Therefore, this study establishes a hybrid model combining the water diffuser model and the ice-melting model for a rectangular shaped ice storage system with 500 t of refrigeration. By the water diffuser model, the influence of the structural parameters of the auxiliary equipment, a linear multi-pore water diffuser, such as the diameter of the perforated pore, the number of the pipe rows and the perforated pore per row, on the performance of the multi-pore water diffuser is numerically investigated. Subsequently, the effect of the fed water velocity of the main inlet on the performance of the external ice melting process regarding the ice-melting time, outlet water temperature, and output cooling capacity is evaluated based on the above results. The objective of this study is to seek an optimal combination of structure design and operating conditions of the water diffuser by the developed hybrid model, therefore to achieve a high performance of the external ice melting system with fast response and cost savings, ultimately satisfying the changing cooling requirements of the users.

2. Mathematics Model

2.1. Computational Domain

Linear multi-pore water diffuser is employed to enhance the performance of an external ice melting system. The length, width, and height of the external ice melting device including the linear multi-pore water diffuser are 4.8, 3.15, and 1.85 m, respectively, as shown in Figure 1a. The multi-pore water diffuser is designed above the coil of the external ice melting device, which consists of a main pipe and a branch pipe as shown in Figure 1a. The ice storage capacity of the external ice melting system is 500 t of refrigeration and the ice melting time should be controlled within 4 h, therefore, based on the equation Q = cm∆T (where c is the specific heat capacity, m is the mass of the object, and ∆T is the temperature change of the object), the diameter of the main pipe, trunk pipe, and branch pipe of the linear multi-pore water diffuser are calculated to be 32, 25, and 15 mm, respectively. To save computational time, a simplified geometric model without considering the coil is employed in this simulation as also indicated in Figure 1a. Figure 1b shows the overall generated unstructured grid of the computational domain, the average quality of the grid is 0.86. Moreover, the grid dependence is carried out successfully with increasing or decreasing the total grid number of 30%, it is found that the difference between the numerical results with a different grid number is less than 1.0%.

2.2. Model Assumptions and Governing Equations

The two-phase flow water diffuser model is developed with the following assumptions: the water diffuser operates under steady-state conditions; the physical properties of the fluid in the water diffuser are constant; the flow is stable and in a turbulent state; and the fluid is viscous and incompressible. The effect of gravity is considered. Owing to the turbulent flow within the water diffuser, a K-ε model of turbulence is employed in this study. Base on the published work regarding water diffusers [29], the complete mathematical model equations of the model are provided as follows.

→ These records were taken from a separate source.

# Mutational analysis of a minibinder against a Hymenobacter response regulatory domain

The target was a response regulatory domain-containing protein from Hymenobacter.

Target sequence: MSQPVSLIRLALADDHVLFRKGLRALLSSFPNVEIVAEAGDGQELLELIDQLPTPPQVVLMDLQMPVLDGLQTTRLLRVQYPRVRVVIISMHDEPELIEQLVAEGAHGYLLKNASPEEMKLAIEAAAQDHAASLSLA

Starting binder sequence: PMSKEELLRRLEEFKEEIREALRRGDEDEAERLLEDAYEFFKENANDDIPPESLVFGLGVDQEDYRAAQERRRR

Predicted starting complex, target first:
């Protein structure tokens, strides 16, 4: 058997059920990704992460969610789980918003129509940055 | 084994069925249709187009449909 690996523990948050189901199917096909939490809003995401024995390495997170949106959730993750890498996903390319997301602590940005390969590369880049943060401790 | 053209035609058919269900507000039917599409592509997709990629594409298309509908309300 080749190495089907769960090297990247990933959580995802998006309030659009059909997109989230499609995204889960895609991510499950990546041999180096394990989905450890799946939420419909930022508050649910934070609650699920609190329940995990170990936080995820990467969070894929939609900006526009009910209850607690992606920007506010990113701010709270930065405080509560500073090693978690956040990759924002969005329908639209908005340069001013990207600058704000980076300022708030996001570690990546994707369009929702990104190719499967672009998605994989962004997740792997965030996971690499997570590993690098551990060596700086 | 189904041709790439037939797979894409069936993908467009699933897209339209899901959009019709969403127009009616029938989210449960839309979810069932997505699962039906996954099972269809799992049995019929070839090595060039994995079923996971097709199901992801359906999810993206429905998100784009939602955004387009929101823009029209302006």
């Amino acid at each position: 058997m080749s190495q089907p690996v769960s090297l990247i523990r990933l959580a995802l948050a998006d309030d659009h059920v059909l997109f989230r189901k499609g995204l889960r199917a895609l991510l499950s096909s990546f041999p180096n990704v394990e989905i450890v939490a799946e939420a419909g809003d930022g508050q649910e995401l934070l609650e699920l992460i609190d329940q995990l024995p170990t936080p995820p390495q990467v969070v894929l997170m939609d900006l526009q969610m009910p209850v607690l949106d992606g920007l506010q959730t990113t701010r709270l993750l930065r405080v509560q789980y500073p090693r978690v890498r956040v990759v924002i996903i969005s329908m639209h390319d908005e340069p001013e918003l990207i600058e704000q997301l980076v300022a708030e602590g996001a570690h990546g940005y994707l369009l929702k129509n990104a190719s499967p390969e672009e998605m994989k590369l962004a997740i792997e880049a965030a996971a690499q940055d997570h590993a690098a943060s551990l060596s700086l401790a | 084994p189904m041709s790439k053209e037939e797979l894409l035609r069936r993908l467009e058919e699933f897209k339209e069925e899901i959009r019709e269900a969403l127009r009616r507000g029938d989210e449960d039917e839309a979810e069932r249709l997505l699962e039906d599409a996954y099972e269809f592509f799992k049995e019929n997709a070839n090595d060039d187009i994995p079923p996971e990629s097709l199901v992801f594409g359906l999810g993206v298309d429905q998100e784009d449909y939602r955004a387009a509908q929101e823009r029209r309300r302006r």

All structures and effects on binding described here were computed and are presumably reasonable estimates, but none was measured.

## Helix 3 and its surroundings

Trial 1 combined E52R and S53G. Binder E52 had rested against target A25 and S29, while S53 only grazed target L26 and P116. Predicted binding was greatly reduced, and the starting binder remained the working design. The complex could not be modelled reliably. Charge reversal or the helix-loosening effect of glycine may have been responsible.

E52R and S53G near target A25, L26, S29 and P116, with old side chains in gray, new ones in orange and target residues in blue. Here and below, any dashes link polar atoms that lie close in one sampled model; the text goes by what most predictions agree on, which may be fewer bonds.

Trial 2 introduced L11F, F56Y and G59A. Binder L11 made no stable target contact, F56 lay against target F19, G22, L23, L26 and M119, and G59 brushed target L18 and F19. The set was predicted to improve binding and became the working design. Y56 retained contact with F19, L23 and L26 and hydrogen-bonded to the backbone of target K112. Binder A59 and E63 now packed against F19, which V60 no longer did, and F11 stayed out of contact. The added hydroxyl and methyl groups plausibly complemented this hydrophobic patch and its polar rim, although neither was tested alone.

The continuity equation and momentum equations for liquid water are:

$$\frac{\partial \left({\gamma }_w\rho u_i\right)}{\partial x_i}=0$$

(1)

$$\frac{\partial \left({\gamma }_w\rho u_i{u}_j\right)}{\partial x}={\gamma }_w\frac{\partial P}{\partial x_j }+{\gamma }_w\frac{\partial \left(\mu \partial u_i\right)}{\partial x_i}+{\gamma }_w\rho g\left(i,j=1,2,3\right)$$

(2)

where γ_w is the volume fraction of the liquid phase, ρ (kg m⁻³) is the density of liquid water; μ (Pa∙s) is the viscosity of liquid water; P(Pa) is the pressure; u (m s⁻¹) is the liquid water velocity; and g (Kg s⁻¹) is the gravity vector. The continuity and momentum conservation equations for the gas phase are in the same form as Equations (1) and (2).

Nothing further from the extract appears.